Meskipun unggul dalam sarana dan prasarana penunjang aktivitas MICE, namun popularitas Jakarta sebagai destinasi MICE masih jauh tertinggal jika disandingkan dengan kota besar di negara tetangga, semisal Bangkok, Singapura, dan Kuala Lumpur.
Bahkan bila mengacu pada pemeringkatan yang dilakukan International Congress dan Convention Association (ICCA) tahun 2017, Jakarta berada diurutan 206 dengan 13 meetting internasional. Bahkan, kegiatan meeting internasional yang berlangsung di Yogyakarta dan Bali lebih besar daripada Jakarta. Berdasarkan laporan itu, Yogyakarta berada pada urutan 177 dengan 15 meeting, dan Bali berada diurutan 62 dengan 40 meeting internasional.
Menurut, Hasiyanna S. Ashadi, Ketua Asita Jakarta, rendahnya minat asosiasi internasional untuk menggelar acaranya di Jakarta terkait erat dengan berkurangnya aktivitas promosi beberapa tahun terakhir, ketika Ahok menjabat sebagai Gubernur. “Kita tiga bulan tidak promosi, kunjungan turis langsung turun,” kata Hasiyanna.
Lebih lanjut, untuk mempopulerkan Jakarta sebagai destinasi MICE maupun leisure, tak cukup dengan membangun awareness melalui internet. “Tidak bisa hanya beriklan kemudian tamu langsung datang. harus presentasi, harus bidding,” katanya. “Jadi Pemda DKI Jakarta harus proaktif membantu asosiasi bidding untuk membawa event internasional ke Jakarta.”
Hal senada juga diutarakan Iqbal Alan Abdullah, Ketua Umum Indonesia Congress and Convention Association (INCCA). Ia kemudian mencontohkan Singapura yang berani membawa Formula 1 ke negaranya.

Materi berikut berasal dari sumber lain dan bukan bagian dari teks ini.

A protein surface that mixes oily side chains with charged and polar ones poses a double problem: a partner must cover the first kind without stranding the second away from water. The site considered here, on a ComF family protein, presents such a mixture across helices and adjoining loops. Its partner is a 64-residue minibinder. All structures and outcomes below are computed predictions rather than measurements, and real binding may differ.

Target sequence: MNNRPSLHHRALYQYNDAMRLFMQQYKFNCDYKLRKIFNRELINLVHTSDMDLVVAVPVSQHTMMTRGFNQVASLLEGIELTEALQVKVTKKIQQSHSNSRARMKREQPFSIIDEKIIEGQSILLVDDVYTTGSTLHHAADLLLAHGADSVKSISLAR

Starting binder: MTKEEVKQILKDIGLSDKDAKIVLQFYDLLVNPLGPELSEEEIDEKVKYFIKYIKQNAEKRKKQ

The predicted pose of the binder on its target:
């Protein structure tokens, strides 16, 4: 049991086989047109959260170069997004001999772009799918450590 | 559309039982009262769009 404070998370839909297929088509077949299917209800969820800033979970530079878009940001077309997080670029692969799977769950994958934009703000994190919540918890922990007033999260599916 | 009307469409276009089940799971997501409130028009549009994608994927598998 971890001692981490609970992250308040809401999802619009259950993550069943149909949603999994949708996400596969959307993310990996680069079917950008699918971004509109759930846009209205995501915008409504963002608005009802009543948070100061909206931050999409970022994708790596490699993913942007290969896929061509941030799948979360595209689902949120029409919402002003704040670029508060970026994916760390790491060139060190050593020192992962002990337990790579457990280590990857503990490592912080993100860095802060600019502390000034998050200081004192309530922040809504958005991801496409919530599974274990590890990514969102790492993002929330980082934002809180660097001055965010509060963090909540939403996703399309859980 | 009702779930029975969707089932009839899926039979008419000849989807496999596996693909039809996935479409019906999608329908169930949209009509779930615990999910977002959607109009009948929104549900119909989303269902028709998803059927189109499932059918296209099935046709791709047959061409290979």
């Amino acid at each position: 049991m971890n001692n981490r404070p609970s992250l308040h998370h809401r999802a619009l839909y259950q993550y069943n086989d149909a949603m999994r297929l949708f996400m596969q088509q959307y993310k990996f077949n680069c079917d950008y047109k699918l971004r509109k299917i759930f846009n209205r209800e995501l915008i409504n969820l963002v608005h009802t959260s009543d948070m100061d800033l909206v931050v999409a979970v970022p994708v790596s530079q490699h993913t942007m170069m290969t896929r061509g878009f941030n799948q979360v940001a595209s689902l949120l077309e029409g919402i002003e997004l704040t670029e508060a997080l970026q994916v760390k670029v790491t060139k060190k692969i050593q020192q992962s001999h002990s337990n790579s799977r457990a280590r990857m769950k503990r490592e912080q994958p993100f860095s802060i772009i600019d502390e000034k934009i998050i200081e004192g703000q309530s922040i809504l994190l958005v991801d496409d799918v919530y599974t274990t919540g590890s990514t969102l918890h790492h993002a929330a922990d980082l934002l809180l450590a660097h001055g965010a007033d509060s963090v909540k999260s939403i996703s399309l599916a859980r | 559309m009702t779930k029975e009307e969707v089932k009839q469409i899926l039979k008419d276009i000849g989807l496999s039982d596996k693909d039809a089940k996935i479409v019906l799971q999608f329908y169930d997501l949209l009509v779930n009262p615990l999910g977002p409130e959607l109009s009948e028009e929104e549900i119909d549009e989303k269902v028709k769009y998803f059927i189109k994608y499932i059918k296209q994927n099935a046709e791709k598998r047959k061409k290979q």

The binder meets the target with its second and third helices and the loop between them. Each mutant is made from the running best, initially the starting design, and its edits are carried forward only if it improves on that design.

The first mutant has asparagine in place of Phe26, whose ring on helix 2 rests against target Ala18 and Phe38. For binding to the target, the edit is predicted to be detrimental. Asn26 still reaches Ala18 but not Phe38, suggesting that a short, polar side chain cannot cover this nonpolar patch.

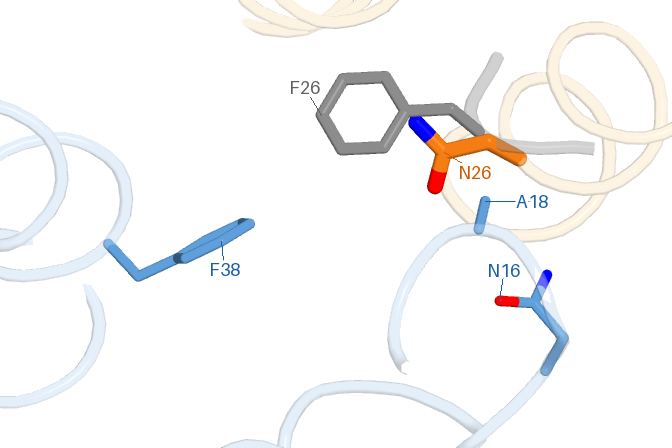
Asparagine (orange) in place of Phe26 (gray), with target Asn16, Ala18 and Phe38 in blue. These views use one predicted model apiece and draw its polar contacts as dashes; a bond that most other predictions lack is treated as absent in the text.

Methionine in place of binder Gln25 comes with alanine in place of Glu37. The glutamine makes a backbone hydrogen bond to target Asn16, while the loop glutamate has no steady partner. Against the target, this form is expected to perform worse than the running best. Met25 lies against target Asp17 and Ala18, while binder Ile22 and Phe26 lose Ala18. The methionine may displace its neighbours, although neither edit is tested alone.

“Mereka berani bayar mahal karena turunan ekonominya bagus. Hotel penuh, maskapai penuh, promosinya juga bagus untuk kota. Jadi penting pemda untuk aktif membawa event internasional ke Jakarta,” katanya.
Selain memfasilitasi bidding, Pemda selayaknya juga memberikan insentif kepada pelaku yang berhasil membawa acaranya ke Jakarta. Rupa insentif itu dapat dicontoh dari insentif yang diberikan pemerintah kota di negara lain yang memberikan souvenir, dana segar, hingga keringan pajak.
Menurut Salman Dianda Anwar, Ketua Jakarta Tourims Forum (JTF), Pemda diharapkan dapat memberikan kebijakan yang berpihak pada industri. “Selain memberikan insentif berupa keringan pajak dan membantu promosi, pemerintah juga diharapkan dapat memberikan kemudahan untuk menggunakan sarana prasarana milik Pemda,” katanya.
Impian Jakarta untuk menjadi kutub MICE dunia untuk mendatangkan lebih banyak wisman bukan tanpa alasan. Berdasarkan data World Bank 2018, sektor pariwisata berkontribusi 10,40 persen terhadap PDB nasional, tertinggi di kawasan ASEAN.